Obviously these are in my voice,
not yours. I’m not suggesting these as actual replacements, just trying to give
you an idea of what I mean.
So, all in all, I think you’ve got a good solid beginning. It just needs a little refining to make sure you’re setting the tone of the relationships via show, not tell. And make sure the descriptions come as each character enters the scene.
Your Turn: Do you have any suggestions for the author to help improve the opening? Were you hooked by the writing sample provided?
Thanks for the critique! I'll be considering your advice, especially on cutting narrative and using show not tell. One problem I have is figuring out how to show without screwing over the pace, but I'll figure that out later.

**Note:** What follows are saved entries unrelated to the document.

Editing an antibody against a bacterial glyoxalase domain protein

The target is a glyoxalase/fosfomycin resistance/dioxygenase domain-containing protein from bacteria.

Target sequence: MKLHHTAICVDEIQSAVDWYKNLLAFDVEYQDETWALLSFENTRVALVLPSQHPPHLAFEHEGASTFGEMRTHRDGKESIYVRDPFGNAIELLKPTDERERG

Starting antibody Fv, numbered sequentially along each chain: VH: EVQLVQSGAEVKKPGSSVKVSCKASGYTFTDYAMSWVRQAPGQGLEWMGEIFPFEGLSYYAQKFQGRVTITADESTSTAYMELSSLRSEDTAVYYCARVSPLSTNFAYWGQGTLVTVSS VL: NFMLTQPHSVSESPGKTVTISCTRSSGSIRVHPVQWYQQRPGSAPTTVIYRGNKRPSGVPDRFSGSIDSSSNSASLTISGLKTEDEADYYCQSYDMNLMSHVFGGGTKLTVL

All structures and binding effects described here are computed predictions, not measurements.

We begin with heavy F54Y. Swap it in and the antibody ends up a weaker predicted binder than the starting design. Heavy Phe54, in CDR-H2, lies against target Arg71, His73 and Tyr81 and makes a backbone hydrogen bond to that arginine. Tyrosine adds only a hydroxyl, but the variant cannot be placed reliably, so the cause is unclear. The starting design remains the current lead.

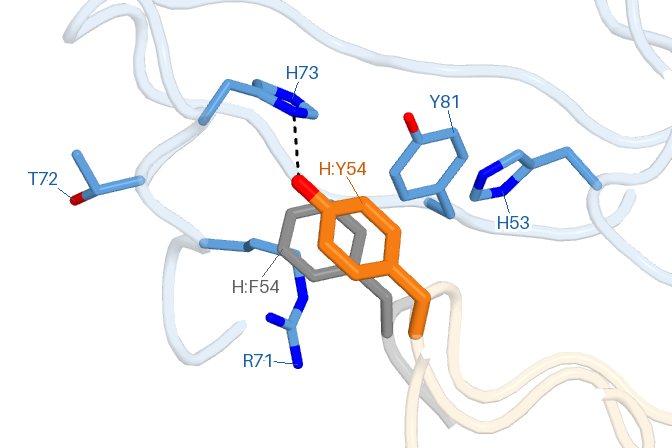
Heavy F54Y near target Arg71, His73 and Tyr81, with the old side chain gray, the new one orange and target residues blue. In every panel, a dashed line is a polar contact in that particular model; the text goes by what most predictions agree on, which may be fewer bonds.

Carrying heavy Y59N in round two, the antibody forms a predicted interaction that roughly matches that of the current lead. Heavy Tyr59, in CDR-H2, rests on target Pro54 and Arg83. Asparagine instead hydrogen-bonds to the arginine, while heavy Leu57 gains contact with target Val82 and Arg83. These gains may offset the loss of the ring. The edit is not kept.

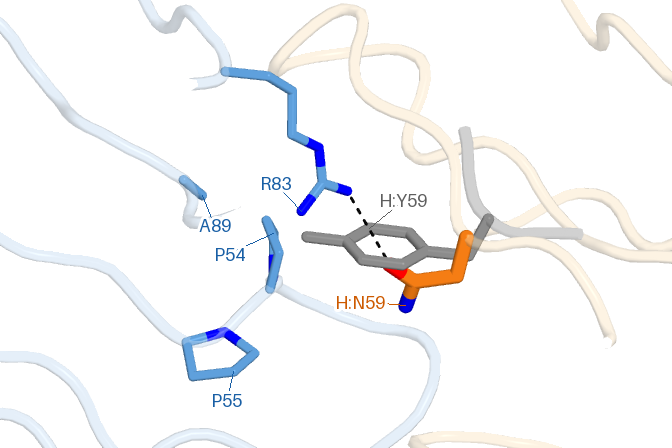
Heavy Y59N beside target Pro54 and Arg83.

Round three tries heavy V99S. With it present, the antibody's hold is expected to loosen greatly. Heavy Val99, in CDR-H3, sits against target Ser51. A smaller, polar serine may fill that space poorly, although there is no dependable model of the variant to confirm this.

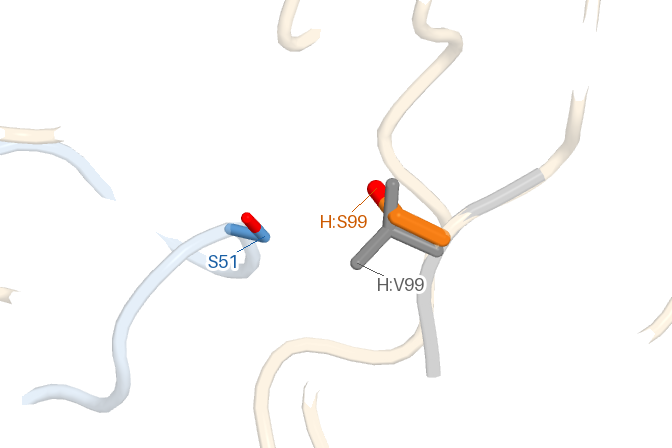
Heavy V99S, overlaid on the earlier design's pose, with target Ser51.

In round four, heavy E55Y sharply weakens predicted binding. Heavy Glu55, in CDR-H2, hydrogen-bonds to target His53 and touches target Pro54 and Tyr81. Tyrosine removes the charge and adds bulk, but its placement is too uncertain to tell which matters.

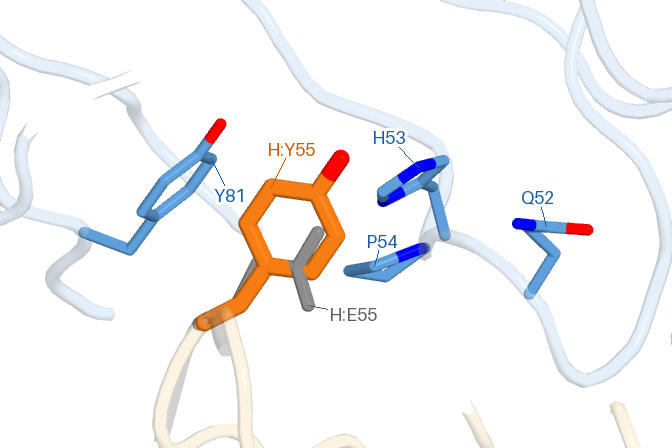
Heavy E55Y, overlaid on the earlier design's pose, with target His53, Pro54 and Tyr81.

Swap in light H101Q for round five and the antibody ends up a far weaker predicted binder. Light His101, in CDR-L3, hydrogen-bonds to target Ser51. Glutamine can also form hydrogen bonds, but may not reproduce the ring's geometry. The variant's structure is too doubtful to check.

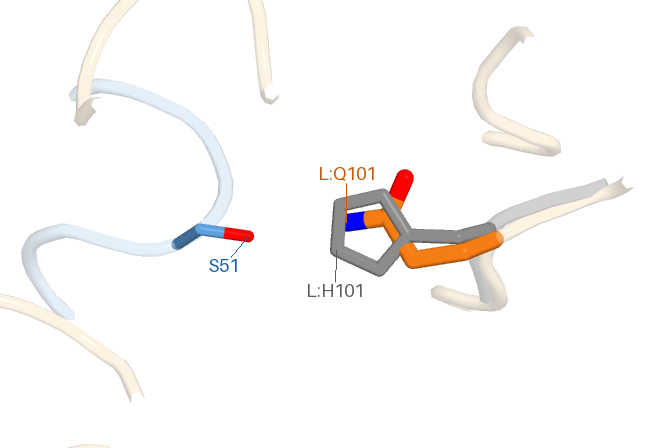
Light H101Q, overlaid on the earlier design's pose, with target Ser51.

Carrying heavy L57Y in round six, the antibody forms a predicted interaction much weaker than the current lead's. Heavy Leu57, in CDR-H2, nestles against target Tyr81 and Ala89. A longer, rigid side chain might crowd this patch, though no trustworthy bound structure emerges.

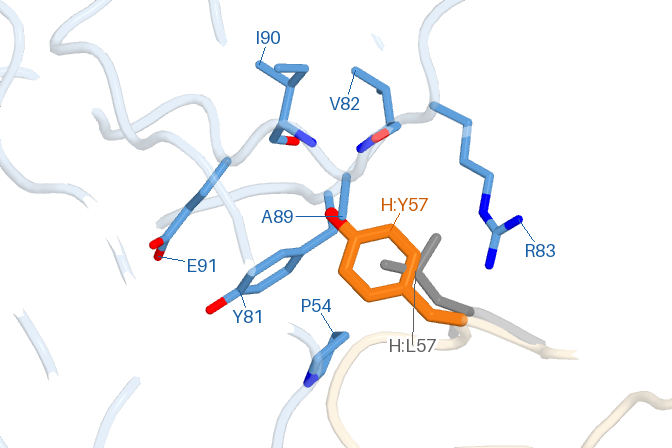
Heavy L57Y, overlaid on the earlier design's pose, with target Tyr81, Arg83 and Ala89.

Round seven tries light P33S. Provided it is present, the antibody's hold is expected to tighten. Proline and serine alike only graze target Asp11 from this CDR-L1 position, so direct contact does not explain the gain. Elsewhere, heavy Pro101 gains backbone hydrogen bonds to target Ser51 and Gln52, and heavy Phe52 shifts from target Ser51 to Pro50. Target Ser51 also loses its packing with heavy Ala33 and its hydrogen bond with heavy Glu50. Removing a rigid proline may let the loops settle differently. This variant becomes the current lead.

ReplyDeleteBy the way, I'm still not show how to handle Bryan's sexuality, with everyone figuring it out as they see that line, even as it becomes subtler and subtler. The problem is that I don't want to lock this story into a niche, but as I work more on it, it becomes more and more unavoidable.
By the way, I forgot to include the title when sending you the e-mail. It's Manifestation Files, although it's probably too late to edit it in.
I got sidetracked after reading the word "flustered" and my adult ADD kicked in and here I am commenting, but the truth is that I skimmed the rest. I stopped engaging after that one word.
ReplyDeleteI do think that I'm the type of reader though, who needs a cover and a synopsis or a great recommendation to be motivated enough to engage in any book unless I already know I like the author's style. I may not be a fair judge, but...
Just read Aimee's critique and it's dead on from what I can see. I do have the feeling that there's potential for the content here if the wording isn't distracting from it.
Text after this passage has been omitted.